S’organiser pour lutter

Virer les bourgeois à coups de boutou coat (sabots) n’est pas encore à l’ordre du jour, mais le kollok de mai aura montré qu’une coordination est possible et permis d’esquisser des pistes d’actions concrètes. Première étape : exiger le classement de toute la région en zone tendue, pour ouvrir la voie à la compensation, à la surtaxe des résidences secondaires, au plafonnement des loyers ou encore au statut de résident. Autant de mesures qui permettraient au moins aux habitants de continuer à vivre où ils l’entendent.

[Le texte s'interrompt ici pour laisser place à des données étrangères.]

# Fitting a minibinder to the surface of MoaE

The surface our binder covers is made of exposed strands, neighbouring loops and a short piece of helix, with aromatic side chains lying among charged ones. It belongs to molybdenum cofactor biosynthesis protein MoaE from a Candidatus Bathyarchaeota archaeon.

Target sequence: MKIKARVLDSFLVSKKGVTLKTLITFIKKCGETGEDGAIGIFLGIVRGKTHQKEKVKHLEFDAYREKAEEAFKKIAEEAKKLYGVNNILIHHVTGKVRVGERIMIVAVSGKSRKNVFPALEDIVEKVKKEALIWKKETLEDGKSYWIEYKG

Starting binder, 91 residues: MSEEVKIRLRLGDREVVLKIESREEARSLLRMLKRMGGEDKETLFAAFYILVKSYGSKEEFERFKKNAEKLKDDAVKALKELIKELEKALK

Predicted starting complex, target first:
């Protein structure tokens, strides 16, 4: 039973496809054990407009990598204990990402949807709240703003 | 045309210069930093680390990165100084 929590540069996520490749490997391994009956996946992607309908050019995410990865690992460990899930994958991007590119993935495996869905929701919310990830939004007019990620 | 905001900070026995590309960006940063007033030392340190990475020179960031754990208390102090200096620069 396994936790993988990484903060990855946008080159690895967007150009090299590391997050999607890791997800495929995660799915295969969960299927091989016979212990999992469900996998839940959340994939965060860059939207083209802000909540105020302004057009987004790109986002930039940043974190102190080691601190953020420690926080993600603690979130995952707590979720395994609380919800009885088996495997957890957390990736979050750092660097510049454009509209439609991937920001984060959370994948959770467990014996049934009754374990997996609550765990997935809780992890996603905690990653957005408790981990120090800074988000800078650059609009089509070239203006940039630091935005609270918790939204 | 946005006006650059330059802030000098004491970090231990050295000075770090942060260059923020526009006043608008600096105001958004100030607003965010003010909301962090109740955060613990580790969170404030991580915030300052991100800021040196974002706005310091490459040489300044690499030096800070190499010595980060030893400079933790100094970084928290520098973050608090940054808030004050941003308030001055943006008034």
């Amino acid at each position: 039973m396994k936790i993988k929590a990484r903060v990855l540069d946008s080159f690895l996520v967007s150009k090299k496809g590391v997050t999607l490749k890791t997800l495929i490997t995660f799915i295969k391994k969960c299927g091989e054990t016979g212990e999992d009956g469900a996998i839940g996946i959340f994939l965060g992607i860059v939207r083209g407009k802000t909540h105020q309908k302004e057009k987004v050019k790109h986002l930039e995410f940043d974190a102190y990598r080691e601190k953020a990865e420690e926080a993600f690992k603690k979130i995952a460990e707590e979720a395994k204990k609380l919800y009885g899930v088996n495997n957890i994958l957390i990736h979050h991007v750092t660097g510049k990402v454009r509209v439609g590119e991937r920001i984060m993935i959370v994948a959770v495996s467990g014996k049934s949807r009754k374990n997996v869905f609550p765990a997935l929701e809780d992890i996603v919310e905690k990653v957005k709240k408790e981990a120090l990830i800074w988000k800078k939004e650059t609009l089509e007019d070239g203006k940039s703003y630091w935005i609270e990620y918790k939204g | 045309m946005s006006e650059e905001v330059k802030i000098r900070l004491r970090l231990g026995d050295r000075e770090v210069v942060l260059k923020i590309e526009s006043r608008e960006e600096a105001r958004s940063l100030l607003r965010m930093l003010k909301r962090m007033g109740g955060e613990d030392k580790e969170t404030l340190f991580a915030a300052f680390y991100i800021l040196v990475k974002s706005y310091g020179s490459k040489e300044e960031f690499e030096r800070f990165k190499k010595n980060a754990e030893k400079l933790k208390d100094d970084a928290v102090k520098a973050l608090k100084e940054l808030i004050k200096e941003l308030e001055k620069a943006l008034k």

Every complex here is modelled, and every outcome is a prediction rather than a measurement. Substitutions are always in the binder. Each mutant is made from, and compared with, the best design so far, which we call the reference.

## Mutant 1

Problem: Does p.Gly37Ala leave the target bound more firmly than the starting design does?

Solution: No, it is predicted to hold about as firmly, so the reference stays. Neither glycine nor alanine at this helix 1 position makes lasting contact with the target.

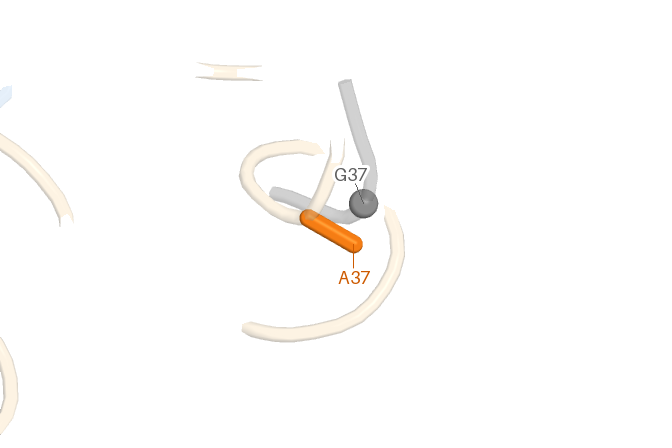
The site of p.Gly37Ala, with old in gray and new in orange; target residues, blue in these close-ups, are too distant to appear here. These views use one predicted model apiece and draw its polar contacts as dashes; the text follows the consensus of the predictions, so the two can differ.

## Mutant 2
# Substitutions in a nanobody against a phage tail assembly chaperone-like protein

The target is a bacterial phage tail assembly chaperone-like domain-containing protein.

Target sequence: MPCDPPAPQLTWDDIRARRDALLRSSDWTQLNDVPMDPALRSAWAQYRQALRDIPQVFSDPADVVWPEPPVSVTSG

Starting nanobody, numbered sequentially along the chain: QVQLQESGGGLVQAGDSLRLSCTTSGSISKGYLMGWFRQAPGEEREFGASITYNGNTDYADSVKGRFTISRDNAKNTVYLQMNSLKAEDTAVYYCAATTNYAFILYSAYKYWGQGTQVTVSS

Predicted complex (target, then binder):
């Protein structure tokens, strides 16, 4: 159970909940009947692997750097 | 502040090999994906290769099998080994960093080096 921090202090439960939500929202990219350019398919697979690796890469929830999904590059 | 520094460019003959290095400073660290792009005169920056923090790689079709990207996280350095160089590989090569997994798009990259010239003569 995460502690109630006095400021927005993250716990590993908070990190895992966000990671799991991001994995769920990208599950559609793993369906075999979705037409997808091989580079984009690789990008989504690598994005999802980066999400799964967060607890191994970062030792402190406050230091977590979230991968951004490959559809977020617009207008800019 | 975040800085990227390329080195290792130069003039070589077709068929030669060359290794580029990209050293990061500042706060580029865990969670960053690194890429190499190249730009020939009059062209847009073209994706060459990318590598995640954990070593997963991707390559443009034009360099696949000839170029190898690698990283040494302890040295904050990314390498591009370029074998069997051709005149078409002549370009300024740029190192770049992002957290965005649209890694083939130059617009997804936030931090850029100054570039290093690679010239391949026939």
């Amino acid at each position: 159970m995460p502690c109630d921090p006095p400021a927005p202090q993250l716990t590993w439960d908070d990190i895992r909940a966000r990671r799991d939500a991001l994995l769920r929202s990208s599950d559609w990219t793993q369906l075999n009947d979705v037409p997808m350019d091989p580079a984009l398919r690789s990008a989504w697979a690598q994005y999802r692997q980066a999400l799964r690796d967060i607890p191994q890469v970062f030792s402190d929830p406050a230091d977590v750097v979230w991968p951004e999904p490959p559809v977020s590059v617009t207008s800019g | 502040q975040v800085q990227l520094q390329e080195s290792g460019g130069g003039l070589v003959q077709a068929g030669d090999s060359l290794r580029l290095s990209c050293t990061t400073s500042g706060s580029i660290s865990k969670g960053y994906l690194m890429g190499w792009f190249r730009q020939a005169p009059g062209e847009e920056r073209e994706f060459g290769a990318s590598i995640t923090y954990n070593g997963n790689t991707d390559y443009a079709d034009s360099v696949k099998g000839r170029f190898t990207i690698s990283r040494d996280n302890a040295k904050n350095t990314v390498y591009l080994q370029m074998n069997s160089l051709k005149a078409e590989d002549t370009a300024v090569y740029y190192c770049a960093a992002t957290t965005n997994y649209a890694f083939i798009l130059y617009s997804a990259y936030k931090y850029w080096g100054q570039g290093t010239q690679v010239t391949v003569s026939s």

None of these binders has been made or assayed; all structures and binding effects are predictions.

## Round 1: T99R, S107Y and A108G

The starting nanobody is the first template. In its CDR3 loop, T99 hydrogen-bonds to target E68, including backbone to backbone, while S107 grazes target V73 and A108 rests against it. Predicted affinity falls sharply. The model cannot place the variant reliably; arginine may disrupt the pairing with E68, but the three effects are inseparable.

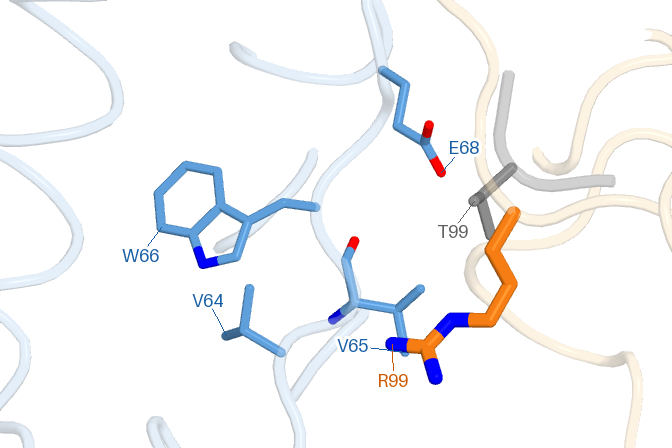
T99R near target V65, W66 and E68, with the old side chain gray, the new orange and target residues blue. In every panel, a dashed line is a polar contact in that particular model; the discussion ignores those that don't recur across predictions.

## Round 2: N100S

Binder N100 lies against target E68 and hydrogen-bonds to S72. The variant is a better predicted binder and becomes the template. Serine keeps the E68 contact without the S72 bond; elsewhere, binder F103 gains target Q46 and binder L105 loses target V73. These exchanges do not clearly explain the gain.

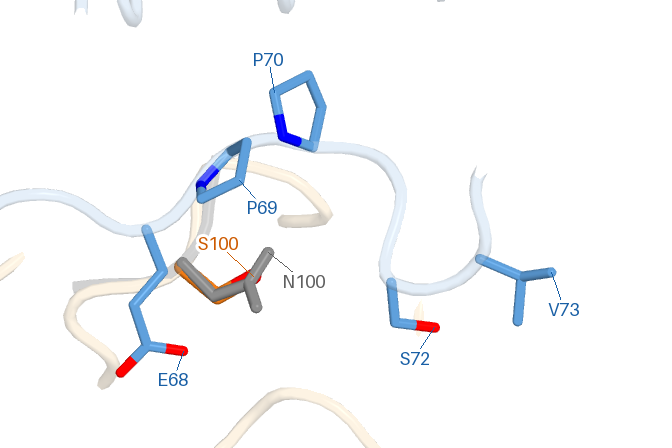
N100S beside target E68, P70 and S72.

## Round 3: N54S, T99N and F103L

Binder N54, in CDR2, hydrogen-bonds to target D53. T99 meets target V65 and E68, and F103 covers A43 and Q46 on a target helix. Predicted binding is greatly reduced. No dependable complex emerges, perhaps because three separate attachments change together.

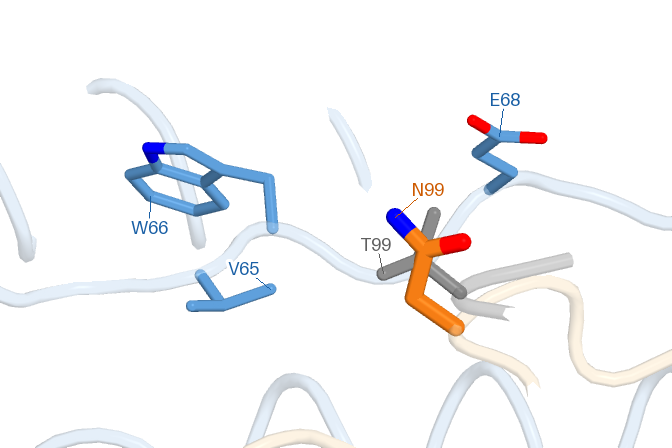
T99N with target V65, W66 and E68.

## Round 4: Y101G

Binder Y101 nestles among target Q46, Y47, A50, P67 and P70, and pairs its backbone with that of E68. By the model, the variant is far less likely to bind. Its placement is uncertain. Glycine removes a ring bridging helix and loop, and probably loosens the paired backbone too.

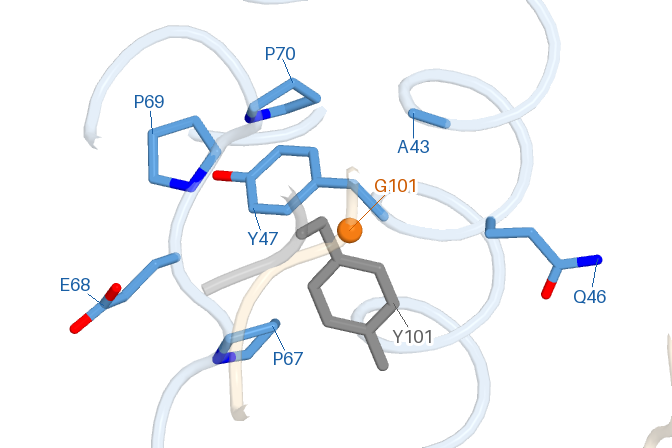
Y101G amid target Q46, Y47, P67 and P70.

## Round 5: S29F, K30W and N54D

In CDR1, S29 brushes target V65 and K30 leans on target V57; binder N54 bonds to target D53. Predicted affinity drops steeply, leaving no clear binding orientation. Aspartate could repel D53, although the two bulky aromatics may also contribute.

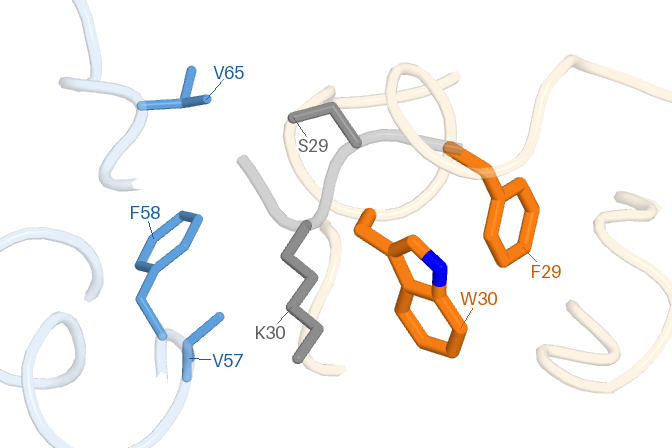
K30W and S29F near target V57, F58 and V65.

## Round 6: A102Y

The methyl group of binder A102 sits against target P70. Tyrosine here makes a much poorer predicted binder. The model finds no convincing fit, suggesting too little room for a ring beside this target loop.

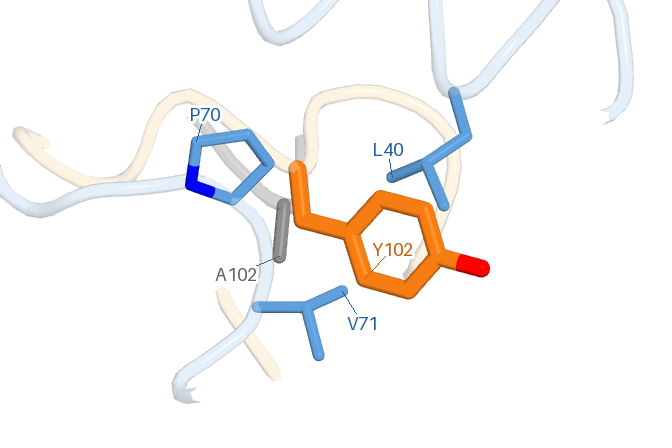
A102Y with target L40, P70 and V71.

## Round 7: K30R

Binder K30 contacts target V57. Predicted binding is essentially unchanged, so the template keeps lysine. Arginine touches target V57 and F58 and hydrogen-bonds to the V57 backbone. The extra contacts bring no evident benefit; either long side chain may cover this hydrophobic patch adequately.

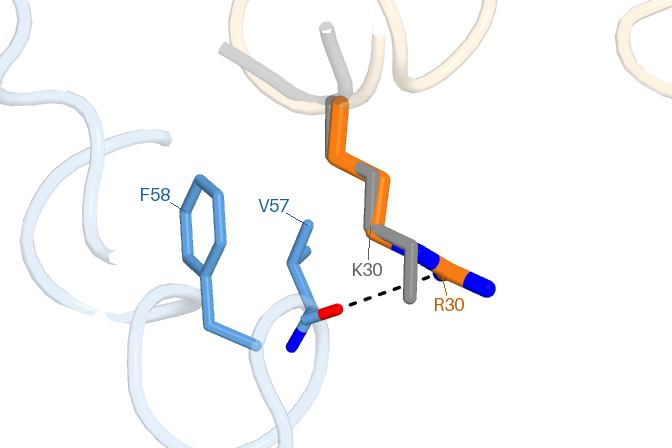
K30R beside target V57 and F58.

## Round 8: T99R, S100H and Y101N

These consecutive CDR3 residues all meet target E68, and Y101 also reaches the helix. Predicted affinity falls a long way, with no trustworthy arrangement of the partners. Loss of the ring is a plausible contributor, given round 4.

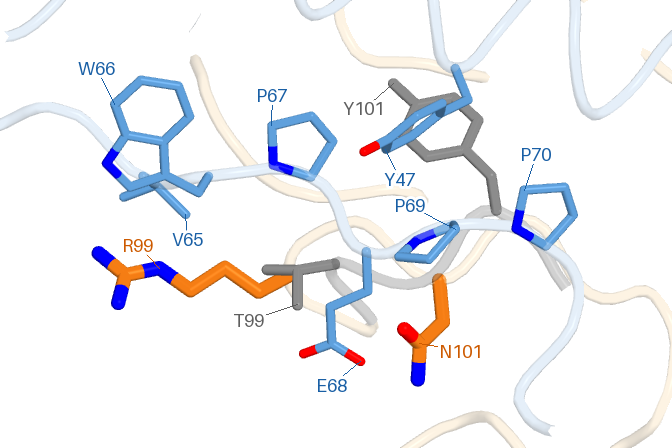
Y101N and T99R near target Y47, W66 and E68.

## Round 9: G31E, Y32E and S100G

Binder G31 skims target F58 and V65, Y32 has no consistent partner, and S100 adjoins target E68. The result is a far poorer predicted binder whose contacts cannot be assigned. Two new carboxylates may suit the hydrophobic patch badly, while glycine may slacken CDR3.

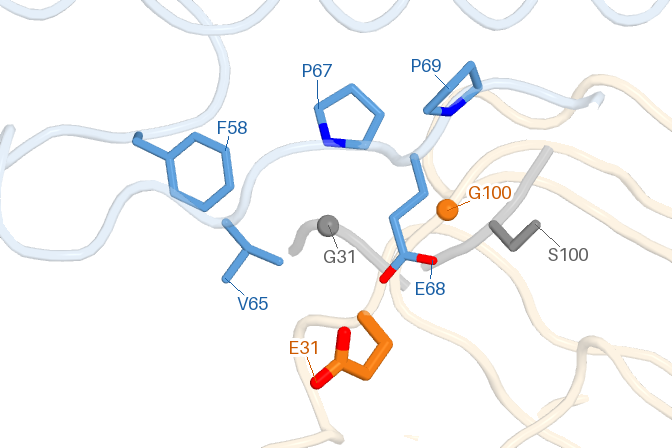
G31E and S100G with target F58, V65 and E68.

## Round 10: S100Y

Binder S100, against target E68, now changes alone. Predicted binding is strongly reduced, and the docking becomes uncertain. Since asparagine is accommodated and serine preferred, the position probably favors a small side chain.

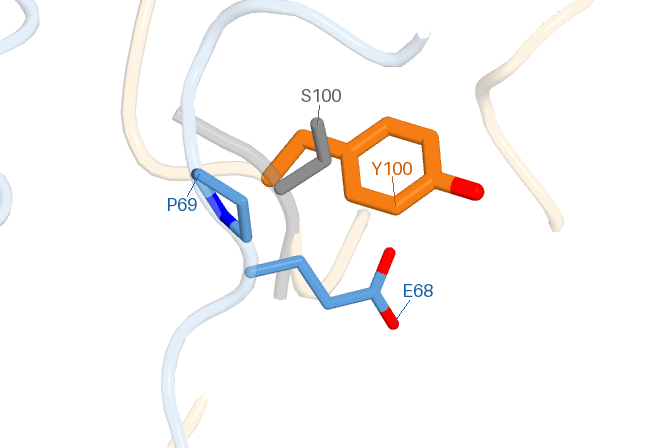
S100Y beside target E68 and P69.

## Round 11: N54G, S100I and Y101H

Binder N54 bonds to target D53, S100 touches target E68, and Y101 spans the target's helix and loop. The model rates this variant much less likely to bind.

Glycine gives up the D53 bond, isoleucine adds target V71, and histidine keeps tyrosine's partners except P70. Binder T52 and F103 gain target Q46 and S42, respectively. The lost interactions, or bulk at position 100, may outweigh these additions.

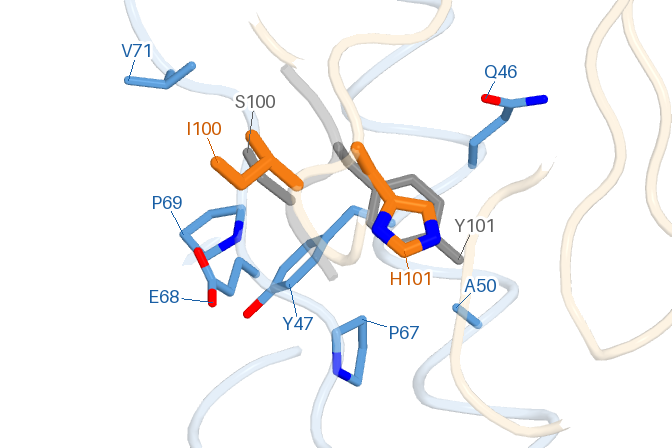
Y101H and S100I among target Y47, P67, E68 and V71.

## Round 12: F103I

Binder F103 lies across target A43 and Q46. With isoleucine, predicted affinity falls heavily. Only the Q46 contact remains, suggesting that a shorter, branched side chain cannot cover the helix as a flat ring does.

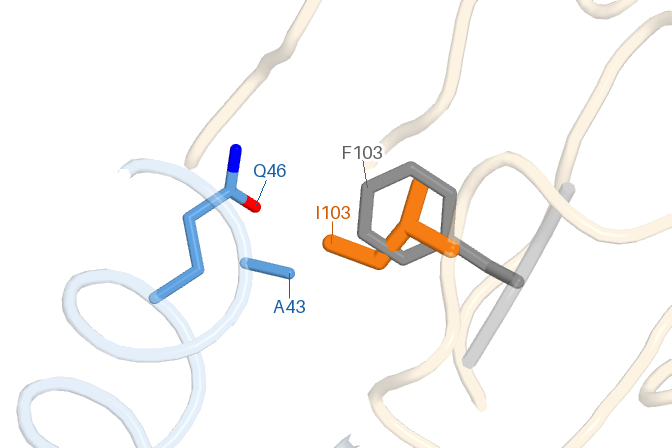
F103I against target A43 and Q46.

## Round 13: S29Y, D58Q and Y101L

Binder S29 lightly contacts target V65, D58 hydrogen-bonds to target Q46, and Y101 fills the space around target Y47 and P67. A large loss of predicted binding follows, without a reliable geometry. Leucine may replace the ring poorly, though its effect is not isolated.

Aujourd’hui, la construction d’un solide rapport de forces, capable de peser face aux élites régionales, s’impose. Si les élus municipaux UDB n’ont pas jusqu’ici brillé par une ardente volonté de combattre les inégalités d’accès au logement, du côté d’un ti da bep hini, après cette première rencontre qui donne la pêche, on promet déjà une belle campagne estivale, suivie d’une manifestation de rentrée. Seule ombre au tableau de la journée : l’adorable chat noir de la ferme qui aura méthodiquement déchiqueté deux oisillons aux pieds des intervenants…

Damien Le Bruchec

Lutter pour habiter : l’exemple basque

Face à la crise du logement, la Bretagne n’est pas la seule à trinquer : la journée organisée à la ferme de Boudiguen a aussi été l’occasion de regarder ce qu’il se passe ailleurs, notamment au Pays basque. Les participants ont pu assister à une présentation de l’association basque Alda – manière de réactualiser le lien historique entre la gauche bretonne et celle d’Euskal Herria.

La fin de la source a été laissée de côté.